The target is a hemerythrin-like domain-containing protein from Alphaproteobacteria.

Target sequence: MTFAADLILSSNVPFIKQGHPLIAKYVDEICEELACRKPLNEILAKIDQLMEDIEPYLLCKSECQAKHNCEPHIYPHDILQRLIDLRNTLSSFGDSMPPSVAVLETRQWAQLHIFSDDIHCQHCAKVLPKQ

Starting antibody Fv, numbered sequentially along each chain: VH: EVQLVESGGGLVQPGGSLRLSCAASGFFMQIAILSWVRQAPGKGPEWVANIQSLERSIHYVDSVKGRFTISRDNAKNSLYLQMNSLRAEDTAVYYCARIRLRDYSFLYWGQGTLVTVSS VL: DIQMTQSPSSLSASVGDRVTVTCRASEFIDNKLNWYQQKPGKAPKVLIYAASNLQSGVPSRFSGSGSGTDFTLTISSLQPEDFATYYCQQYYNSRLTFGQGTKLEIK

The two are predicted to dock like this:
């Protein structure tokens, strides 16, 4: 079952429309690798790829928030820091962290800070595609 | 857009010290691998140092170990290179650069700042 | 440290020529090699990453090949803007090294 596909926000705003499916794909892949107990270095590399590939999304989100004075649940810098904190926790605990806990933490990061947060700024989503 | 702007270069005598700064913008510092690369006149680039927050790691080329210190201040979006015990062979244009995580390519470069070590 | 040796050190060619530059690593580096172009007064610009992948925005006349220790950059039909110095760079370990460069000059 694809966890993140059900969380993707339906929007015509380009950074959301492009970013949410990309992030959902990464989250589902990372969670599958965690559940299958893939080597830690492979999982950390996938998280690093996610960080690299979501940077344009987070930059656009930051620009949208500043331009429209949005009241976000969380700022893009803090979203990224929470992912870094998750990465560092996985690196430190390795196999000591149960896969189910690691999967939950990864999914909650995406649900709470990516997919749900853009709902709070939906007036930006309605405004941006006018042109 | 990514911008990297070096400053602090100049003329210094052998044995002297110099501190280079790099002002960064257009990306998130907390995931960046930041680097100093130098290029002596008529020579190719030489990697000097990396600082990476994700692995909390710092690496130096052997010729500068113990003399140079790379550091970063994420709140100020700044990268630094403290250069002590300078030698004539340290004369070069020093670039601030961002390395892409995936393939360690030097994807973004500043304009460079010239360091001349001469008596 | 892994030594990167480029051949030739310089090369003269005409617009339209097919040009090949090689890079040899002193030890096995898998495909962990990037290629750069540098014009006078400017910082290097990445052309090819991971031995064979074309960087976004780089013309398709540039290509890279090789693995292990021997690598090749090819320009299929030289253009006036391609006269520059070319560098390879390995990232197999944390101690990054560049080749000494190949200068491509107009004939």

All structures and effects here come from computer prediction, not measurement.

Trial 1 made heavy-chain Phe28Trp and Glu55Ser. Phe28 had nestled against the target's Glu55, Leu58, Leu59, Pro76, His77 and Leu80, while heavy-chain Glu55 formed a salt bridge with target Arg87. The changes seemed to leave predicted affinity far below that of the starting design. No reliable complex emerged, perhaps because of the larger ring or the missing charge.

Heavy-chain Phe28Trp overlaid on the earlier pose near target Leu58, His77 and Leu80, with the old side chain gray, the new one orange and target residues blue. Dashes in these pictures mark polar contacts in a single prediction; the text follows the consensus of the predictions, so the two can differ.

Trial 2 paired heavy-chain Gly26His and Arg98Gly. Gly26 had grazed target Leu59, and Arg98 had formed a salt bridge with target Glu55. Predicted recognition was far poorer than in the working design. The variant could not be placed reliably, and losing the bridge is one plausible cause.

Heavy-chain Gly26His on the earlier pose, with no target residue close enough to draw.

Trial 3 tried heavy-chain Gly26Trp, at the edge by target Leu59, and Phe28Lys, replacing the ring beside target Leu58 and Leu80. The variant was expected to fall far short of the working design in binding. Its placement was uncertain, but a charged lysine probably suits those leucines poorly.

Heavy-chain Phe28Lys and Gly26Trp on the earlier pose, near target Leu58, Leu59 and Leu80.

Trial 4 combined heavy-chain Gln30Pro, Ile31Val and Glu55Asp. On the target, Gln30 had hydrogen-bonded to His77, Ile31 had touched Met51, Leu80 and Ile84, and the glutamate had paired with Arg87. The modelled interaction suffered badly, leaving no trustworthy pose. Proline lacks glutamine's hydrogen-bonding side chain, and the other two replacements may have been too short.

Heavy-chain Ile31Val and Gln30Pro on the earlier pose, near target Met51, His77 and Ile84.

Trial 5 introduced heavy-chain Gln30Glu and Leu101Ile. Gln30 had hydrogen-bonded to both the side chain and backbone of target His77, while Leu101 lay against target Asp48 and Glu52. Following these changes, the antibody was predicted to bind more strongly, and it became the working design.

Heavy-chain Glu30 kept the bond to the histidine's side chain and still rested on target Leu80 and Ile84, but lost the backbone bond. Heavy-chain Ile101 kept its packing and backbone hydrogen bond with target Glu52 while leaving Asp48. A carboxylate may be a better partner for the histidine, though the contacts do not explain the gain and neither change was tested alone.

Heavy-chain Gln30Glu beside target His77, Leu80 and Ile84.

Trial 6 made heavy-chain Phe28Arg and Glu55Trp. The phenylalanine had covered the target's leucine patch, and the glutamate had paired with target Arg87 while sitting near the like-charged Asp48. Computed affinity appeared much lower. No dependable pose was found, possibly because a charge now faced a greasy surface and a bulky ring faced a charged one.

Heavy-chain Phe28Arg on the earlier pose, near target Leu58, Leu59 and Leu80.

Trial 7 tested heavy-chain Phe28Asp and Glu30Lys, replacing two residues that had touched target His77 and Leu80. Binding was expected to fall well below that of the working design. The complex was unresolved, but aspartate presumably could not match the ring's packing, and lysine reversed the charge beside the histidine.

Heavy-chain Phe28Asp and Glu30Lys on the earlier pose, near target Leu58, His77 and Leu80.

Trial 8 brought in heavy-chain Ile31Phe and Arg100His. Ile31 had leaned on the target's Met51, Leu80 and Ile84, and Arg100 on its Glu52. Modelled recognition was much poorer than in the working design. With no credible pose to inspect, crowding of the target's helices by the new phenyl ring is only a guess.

#####

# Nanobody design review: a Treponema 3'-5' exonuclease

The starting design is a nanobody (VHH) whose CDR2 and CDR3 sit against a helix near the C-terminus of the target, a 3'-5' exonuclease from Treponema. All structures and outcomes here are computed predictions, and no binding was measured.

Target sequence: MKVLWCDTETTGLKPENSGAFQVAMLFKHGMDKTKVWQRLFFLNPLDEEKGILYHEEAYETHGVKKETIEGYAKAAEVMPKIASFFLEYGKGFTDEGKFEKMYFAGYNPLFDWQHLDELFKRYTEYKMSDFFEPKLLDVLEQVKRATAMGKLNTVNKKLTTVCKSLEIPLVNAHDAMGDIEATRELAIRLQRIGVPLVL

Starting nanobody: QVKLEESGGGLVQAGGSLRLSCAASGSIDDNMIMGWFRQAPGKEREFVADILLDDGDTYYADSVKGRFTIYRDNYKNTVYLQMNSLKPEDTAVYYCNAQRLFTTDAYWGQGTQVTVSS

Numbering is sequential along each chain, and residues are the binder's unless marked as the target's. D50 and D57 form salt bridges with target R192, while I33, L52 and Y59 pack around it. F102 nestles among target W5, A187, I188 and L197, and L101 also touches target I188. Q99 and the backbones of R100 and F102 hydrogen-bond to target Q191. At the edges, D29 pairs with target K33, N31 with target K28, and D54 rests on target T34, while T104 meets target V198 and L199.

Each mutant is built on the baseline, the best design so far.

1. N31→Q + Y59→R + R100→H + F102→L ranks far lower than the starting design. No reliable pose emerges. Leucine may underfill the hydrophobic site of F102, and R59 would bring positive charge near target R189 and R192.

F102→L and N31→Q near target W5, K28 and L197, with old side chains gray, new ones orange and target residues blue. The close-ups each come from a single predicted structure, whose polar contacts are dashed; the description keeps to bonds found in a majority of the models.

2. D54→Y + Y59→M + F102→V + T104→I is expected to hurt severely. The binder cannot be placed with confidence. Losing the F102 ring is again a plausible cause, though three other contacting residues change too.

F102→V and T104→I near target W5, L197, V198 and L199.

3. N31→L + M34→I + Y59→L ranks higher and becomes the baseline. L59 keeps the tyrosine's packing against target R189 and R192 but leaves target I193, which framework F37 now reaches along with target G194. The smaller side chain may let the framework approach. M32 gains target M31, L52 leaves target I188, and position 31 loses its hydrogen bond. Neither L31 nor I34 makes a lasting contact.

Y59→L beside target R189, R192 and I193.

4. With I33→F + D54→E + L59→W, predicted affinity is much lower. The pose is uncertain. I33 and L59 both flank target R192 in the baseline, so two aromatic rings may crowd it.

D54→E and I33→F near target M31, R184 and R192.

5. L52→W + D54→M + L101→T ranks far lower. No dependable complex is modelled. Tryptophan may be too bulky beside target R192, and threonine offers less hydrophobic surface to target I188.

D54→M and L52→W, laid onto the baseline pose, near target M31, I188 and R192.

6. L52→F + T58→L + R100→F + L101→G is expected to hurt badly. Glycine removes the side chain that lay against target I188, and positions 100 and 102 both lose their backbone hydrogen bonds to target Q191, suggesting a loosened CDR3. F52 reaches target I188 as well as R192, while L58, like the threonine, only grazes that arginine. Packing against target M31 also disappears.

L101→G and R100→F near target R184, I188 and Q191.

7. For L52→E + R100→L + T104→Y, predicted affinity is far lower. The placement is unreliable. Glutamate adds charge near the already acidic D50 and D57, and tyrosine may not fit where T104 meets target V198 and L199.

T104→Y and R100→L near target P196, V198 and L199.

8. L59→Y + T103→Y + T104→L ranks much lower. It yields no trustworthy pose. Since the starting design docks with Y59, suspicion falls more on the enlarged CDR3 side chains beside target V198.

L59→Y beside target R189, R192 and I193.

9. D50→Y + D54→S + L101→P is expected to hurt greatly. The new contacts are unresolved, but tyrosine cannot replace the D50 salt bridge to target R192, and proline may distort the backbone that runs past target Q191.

#####

| Exercise |
Within the listing above, give again exactly every line from the line with "8. L59→Y + T103→Y" through the line with "9. D50→Y + D54→S", both included, and no other line.

| Task result |
8. L59→Y + T103→Y + T104→L ranks much lower. It yields no trustworthy pose. Since the starting design docks with Y59, suspicion falls more on the enlarged CDR3 side chains beside target V198.

L59→Y beside target R189, R192 and I193.

9. D50→Y + D54→S + L101→P is expected to hurt greatly. The new contacts are unresolved, but tyrosine cannot replace the D50 salt bridge to target R192, and proline may distort the backbone that runs past target Q191.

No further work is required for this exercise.